**Exercise material:**
Start of Block

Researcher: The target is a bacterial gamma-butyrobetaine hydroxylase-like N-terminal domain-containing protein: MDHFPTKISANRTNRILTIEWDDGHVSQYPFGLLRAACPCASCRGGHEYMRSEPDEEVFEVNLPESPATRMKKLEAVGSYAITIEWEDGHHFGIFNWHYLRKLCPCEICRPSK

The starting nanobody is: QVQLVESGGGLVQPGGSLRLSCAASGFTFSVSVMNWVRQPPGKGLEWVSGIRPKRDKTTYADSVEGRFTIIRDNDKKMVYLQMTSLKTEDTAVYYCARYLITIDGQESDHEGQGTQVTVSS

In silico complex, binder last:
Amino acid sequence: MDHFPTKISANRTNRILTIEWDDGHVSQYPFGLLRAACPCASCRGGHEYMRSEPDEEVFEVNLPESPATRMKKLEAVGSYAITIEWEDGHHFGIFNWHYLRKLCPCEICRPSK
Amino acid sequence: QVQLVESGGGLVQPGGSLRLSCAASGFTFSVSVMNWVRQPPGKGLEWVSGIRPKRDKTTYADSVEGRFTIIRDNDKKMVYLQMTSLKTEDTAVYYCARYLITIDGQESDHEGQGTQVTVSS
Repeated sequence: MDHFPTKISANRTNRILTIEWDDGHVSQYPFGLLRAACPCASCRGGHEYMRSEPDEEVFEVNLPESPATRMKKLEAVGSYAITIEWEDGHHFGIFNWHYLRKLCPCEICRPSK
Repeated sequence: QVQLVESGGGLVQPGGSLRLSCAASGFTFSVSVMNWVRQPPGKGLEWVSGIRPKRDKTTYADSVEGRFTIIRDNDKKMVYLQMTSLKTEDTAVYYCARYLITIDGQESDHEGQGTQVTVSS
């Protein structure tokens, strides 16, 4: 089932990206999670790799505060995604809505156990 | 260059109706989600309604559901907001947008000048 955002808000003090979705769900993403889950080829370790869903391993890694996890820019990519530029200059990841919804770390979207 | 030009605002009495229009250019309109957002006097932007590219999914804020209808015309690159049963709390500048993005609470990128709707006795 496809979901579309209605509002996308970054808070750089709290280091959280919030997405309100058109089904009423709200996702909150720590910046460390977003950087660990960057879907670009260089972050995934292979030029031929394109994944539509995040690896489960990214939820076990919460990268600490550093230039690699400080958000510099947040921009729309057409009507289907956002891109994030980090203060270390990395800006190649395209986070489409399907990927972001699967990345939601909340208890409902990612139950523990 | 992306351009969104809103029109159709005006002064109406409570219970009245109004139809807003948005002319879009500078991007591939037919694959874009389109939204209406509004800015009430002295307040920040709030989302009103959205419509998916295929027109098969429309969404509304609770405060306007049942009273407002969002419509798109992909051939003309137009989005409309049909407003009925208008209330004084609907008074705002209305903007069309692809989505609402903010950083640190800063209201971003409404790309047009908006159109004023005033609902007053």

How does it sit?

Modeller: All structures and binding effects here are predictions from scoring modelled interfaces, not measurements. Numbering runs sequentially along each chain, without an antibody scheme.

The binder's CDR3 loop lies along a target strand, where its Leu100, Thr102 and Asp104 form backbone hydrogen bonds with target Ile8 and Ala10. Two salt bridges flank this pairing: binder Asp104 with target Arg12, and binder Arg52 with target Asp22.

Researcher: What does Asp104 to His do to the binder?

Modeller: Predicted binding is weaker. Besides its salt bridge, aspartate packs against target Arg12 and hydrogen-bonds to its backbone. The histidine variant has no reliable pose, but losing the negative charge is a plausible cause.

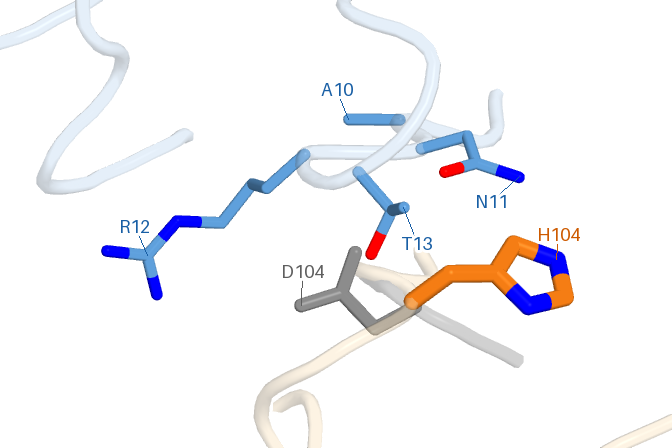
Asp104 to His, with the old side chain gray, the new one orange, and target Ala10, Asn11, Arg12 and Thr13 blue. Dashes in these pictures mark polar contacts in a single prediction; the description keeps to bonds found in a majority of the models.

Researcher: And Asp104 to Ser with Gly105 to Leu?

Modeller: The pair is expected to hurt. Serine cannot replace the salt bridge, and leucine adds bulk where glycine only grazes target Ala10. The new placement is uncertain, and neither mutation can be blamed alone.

End of Block

**What you have to do:** Where a line in the material contains "Amino", copy that line.

**Output for this task:**
Amino acid sequence: MDHFPTKISANRTNRILTIEWDDGHVSQYPFGLLRAACPCASCRGGHEYMRSEPDEEVFEVNLPESPATRMKKLEAVGSYAITIEWEDGHHFGIFNWHYLRKLCPCEICRPSK
Amino acid sequence: QVQLVESGGGLVQPGGSLRLSCAASGFTFSVSVMNWVRQPPGKGLEWVSGIRPKRDKTTYADSVEGRFTIIRDNDKKMVYLQMTSLKTEDTAVYYCARYLITIDGQESDHEGQGTQVTVSS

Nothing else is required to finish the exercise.